Canadian dollar: link here. Looks like 1.4205 overnight. Bloomberg noted the same thing about a week ago. Sources say that the Canadian loonie hit its all-time low on January 21, 2002, sliding to 61.79 cents US. On January 7, 2016, the Canadian dollar stood at 70.95 cents US. Almost exactly one year ago, Financial Post warned Canadian dollar could sink to record low of 62 cents. If 70.95 cents was the 10-year low, then I believe the Canadian dollar has set a new 10-year record low, at around 70.42 cents US. [One hour later, 5:44 a.m. CT: looks like a huge jump -- now touching 1.4235 or 70.25 cents US.] [Mid-day trading:a high of 1.43241 or 69.812 cents US.]
Saudi, an existential issue: Saudi's oil war could bankrupt the kingdom. Warning: consider the source. From March 15, 2020:
Those with a functioning memory may have thought that last week’s (~ March 10, 2020) decision by Saudi Arabia to maximise oil production to crash oil prices and bankrupt U.S. shale producers was an early April Fool’s Day joke.
Apparently, though, it is not, and collective amnesia seems to have gripped senior Saudis and other OPEC members alike about how disastrous the last Saudi Arabia-led attempt to destroy the U.S. shale oil industry from 2014 to 2016 actually was. Appalling though the consequences were last time for Saudi and its now-much-poorer allies, this time around things are likely to be much, much, worse.
The last time the Saudis tried this exact same strategy in 2014, it had a much greater chance of success than it does now.
Back then, it was widely assumed that U.S. shale producers could not produce oil on a sustained basis for a breakeven price of less than around US$70 per barrel of Brent. Saudi also had record high foreign assets reserves of US$737 billion in August 2014, allowing it real room for manoeuvre in terms of sustaining its SAR-US$-currency peg and covering the huge budget deficits that would be caused by the oil price fall caused by overproduction. In addition, Russia at that point was just an interested observer on the sidelines.

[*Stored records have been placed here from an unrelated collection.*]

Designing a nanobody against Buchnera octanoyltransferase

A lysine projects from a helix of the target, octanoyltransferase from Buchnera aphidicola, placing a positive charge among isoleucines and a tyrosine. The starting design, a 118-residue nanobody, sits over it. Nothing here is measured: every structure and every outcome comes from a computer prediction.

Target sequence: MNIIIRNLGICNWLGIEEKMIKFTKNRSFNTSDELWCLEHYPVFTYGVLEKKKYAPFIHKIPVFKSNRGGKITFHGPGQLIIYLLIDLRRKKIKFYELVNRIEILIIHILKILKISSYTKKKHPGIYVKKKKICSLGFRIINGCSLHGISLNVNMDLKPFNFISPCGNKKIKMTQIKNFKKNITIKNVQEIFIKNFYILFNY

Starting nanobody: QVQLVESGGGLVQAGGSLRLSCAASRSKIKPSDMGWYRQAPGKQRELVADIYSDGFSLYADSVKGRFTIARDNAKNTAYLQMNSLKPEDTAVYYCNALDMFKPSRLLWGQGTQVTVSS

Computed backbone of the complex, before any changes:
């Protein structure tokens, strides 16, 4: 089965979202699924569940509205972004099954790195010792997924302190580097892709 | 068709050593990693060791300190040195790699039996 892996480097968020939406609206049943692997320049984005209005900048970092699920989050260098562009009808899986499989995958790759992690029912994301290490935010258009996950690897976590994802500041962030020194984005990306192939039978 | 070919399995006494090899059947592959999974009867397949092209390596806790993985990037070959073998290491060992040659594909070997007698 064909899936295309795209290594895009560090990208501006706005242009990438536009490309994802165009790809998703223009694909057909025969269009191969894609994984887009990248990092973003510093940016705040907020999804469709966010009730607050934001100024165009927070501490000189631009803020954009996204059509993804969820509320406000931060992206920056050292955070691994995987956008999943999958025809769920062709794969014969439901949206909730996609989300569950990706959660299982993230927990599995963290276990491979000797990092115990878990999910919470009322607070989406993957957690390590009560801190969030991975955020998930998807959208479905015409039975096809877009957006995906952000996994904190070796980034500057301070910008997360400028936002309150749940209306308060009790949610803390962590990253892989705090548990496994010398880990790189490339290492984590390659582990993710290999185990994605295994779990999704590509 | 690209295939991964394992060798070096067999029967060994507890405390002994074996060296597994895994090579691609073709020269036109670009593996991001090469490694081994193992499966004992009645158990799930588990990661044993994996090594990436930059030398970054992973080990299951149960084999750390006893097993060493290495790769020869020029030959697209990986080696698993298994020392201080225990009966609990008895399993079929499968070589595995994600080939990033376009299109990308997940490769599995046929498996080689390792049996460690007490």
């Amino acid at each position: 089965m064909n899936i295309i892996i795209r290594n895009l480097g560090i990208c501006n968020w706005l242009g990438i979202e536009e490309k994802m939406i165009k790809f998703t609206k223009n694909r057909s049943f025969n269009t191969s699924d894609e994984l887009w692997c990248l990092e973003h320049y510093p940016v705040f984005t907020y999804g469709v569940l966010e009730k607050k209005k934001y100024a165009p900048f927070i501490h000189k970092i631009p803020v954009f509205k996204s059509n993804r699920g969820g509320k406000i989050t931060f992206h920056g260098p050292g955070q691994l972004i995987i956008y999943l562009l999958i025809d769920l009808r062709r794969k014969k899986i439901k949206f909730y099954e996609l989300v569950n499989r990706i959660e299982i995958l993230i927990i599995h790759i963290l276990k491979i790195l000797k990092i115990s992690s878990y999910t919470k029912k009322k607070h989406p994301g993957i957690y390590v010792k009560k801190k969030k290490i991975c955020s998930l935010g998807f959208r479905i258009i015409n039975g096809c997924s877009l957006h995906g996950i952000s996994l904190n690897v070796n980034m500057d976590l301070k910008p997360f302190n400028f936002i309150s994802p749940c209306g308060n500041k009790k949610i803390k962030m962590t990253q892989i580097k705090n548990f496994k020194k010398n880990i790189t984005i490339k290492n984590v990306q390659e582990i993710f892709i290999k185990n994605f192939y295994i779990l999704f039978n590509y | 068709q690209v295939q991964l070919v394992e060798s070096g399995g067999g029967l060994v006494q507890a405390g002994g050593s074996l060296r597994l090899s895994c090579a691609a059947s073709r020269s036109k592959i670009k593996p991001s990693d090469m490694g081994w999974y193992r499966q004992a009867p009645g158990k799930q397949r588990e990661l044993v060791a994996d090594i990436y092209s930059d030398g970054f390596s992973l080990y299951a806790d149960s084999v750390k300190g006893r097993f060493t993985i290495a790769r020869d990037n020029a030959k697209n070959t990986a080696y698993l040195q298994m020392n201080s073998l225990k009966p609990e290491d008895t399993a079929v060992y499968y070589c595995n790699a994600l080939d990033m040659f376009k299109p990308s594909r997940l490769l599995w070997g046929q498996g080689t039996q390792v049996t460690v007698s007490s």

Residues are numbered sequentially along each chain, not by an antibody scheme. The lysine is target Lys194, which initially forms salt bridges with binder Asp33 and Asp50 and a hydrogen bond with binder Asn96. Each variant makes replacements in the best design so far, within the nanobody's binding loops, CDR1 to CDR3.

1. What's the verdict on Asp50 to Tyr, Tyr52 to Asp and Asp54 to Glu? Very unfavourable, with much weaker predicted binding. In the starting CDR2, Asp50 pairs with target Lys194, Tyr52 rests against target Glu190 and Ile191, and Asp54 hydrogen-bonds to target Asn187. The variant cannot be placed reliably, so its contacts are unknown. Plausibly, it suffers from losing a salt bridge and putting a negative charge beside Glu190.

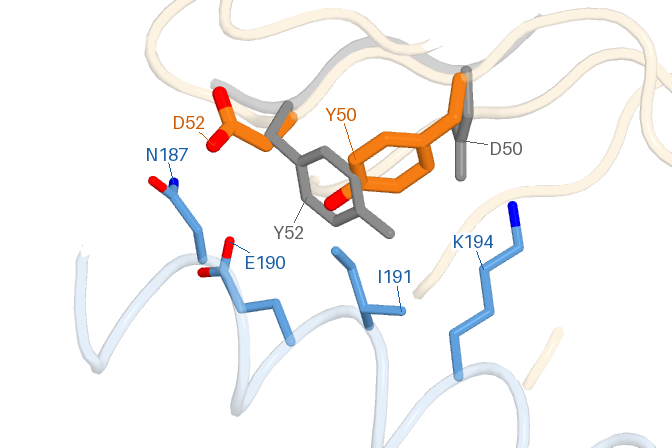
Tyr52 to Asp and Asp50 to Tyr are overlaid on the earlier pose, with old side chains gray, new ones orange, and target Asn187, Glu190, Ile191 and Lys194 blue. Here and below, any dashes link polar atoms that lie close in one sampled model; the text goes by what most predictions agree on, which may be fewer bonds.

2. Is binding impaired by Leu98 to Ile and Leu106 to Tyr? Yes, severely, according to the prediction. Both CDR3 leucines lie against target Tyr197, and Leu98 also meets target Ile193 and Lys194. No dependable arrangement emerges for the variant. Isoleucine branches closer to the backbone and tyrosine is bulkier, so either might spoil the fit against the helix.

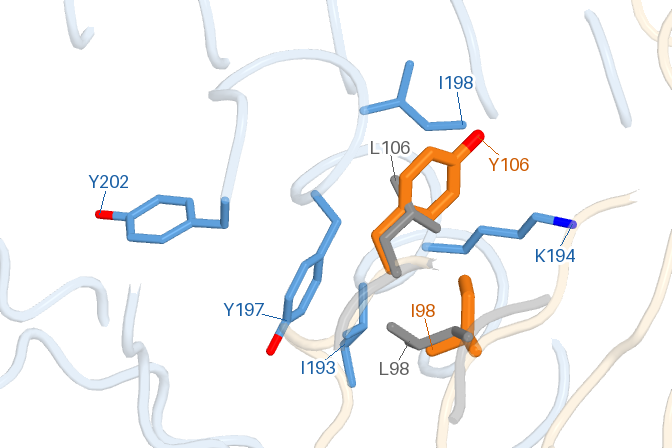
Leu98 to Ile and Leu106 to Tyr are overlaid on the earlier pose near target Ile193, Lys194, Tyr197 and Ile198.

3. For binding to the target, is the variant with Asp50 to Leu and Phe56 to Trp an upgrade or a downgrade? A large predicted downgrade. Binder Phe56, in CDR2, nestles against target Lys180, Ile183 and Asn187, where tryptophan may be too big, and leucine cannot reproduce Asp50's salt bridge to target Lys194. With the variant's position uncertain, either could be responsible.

Saudi Arabia was so confident in its plan that in October 2014 during private meetings in New York between Saudi officials and other senior figures in the global oil industry, as analysed in full in my latest book on the global oil markets, the Saudis revealed that the Kingdom was willing to tolerate Brent prices ‘between US$80-90 per barrel for a period of one to two years’.
This was a 180 degree turn from the previous understanding by other OPEC members that Saudi was their champion, doing its best to keep oil prices high in order to boost the prosperity of OPEC member states. Saudi, nonetheless, at the New York meeting, made it clear that it had two clear aims in pursuing its overproduction/oil price crashing strategy. The first of these was to destroy (or at least slow down progress in) the developing U.S. shale energy industry and the second was to pressure other OPEC members to contribute to supply discipline. This marked a significant divergence from the acceptable range of prices previously stated by then-Saudi Oil Minister Ali al-Naimi as being: “US$100, US$110, US$95,’ per barrel.More at the link. Best part of the op-ed? The opening line, "Those with a functioning memory..." Well, that certainly leaves out the Democrat presumptive nominee for president.

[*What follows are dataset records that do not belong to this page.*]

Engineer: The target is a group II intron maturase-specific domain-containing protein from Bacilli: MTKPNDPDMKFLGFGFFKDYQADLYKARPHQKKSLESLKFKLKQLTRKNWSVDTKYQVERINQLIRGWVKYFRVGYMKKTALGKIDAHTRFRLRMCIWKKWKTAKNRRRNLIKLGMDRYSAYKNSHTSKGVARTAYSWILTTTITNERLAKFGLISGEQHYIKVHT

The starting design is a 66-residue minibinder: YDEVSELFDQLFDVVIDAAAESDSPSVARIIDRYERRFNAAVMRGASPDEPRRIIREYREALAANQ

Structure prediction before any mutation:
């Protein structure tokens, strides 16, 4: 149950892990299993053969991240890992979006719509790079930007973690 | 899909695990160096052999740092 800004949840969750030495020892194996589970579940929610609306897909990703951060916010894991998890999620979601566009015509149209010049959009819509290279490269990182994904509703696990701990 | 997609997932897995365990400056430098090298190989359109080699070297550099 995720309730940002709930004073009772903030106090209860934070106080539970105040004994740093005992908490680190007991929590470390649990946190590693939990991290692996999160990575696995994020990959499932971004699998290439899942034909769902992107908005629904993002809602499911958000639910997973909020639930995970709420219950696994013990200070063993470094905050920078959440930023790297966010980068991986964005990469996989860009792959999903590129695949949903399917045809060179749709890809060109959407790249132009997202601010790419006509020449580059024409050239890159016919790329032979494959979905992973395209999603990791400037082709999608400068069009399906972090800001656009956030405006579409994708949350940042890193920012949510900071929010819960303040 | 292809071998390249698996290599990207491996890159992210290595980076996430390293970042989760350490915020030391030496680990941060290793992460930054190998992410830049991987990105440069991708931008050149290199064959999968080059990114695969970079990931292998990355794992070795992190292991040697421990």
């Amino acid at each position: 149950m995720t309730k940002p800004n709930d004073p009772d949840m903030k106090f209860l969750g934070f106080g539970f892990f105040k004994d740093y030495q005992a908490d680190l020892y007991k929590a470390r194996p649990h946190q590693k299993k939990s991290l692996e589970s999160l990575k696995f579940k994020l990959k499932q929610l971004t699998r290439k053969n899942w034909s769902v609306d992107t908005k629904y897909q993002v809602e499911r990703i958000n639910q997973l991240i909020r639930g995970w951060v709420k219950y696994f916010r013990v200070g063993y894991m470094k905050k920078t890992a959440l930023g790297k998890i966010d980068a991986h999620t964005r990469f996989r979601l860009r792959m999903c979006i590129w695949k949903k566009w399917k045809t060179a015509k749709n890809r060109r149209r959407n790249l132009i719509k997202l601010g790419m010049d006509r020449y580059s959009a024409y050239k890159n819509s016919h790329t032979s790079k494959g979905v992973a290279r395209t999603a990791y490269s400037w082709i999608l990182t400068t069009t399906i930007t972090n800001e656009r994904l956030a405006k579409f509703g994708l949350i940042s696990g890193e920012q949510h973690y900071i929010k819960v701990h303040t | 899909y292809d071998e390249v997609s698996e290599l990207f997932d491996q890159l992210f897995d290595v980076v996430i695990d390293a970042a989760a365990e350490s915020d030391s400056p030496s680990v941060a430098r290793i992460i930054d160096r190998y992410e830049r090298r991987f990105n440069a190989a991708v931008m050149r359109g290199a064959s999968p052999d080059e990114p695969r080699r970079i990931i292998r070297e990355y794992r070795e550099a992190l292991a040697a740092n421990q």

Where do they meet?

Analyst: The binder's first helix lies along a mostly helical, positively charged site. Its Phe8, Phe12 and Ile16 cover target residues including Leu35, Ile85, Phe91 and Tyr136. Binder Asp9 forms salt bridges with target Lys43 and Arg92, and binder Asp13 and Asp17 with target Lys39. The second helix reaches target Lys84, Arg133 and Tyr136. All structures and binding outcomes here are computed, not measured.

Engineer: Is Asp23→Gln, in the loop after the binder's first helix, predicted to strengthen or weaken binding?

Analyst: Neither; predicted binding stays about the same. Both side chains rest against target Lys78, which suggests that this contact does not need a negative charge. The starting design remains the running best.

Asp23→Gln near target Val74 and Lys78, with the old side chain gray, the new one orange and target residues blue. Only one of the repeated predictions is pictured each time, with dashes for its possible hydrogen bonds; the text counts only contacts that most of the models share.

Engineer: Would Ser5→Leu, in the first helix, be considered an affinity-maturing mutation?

But wow, we're back at $100+ as the real number the Saudis need to stay solvent. They are truly in deep doo-doo.
We should see Saudi's February, 2020, foreign reserve assets posted tomorrow.
More. A lot of typos in the article at this link, and not sure of the source, but the data points are very interesting.
- coming up against coronavirus
- Saudi Arabia, population, 35 million, foreign reserve assets: $440 billion
- Russia, population, 147 million, national welfare fund, $156 billion
- the power of the Saudis is limited. “The current oil prices put an end to the ambitious program of renovation of the country. The Ministry of Finance of Saudi Arabia intends to reduce budget expenditures in 2020 by 30%. Riyadh will be much harder to implement generous social obligations, which may lead to growing discontent in the Kingdom
- According to experts Bloomberg David Fickling, if the cost of oil prices even in the $50-55 (two times higher than it is now) by 2024, foreign exchange reserves, Saudi Arabia will fall to five-month sum of imports and just a few months Kingdom, considered one of the richest in the world, will be in “incredible crisis”.